Dataset excerpts:

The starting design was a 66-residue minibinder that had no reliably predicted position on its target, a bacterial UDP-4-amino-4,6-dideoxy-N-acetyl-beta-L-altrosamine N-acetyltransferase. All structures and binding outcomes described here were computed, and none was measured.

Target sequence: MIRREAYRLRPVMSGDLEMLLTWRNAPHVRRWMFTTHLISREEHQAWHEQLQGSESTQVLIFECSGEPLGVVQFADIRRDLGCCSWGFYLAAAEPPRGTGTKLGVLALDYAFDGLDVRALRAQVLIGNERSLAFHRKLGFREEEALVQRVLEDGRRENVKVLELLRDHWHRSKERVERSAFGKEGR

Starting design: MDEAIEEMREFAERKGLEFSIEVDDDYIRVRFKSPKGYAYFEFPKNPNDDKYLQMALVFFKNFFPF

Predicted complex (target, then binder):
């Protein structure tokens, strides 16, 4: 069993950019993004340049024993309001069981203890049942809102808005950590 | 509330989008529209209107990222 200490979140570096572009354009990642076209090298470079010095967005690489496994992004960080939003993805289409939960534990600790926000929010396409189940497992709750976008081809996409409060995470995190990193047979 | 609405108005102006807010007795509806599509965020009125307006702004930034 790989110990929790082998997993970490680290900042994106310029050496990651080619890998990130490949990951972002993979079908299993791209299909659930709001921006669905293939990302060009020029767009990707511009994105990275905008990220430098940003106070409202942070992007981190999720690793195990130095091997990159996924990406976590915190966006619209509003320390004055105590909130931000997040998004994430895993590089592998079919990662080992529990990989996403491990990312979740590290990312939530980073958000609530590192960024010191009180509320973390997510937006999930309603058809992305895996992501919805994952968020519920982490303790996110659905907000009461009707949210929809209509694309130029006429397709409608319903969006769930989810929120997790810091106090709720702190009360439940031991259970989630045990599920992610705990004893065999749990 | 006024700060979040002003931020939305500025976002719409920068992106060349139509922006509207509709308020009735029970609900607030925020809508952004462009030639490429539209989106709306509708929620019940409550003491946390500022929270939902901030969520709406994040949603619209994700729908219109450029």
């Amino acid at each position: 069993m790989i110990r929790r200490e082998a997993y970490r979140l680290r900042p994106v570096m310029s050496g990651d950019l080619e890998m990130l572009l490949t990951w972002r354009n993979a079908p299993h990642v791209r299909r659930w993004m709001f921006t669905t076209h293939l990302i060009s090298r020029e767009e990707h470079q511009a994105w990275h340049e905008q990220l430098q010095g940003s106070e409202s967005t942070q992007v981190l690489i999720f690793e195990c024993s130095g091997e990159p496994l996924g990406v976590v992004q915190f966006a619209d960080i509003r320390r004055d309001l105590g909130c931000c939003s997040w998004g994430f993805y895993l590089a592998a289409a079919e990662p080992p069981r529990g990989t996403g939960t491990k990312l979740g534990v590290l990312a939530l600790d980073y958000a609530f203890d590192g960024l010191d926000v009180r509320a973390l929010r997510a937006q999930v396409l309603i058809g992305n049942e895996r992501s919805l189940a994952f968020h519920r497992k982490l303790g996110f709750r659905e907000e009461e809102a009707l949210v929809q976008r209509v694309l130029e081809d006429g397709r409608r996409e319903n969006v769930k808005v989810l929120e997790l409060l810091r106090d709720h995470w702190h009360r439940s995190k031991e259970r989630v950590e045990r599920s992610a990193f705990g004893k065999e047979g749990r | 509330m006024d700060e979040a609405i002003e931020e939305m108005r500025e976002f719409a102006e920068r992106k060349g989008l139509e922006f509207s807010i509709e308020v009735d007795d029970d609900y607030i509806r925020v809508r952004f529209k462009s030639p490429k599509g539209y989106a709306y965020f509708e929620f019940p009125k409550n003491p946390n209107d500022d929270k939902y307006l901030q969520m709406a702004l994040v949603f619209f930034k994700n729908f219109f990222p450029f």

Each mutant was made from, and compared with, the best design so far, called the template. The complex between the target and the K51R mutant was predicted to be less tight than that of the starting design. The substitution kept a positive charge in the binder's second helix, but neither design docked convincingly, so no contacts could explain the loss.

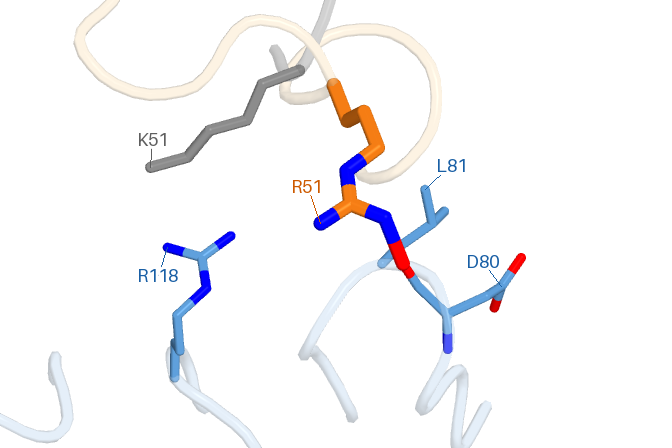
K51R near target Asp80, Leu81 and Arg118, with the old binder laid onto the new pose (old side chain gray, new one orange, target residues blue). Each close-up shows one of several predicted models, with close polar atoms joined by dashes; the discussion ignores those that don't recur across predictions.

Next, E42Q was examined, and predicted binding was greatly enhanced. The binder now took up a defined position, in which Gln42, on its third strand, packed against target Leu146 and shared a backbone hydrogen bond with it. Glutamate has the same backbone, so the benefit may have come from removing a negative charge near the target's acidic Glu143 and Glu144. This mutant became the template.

Task instructions: Please return every line in the data that includes the string "complex".

Result of the task:
Predicted complex (target, then binder):
Each mutant was made from, and compared with, the best design so far, called the template. The complex between the target and the K51R mutant was predicted to be less tight than that of the starting design. The substitution kept a positive charge in the binder's second helix, but neither design docked convincingly, so no contacts could explain the loss.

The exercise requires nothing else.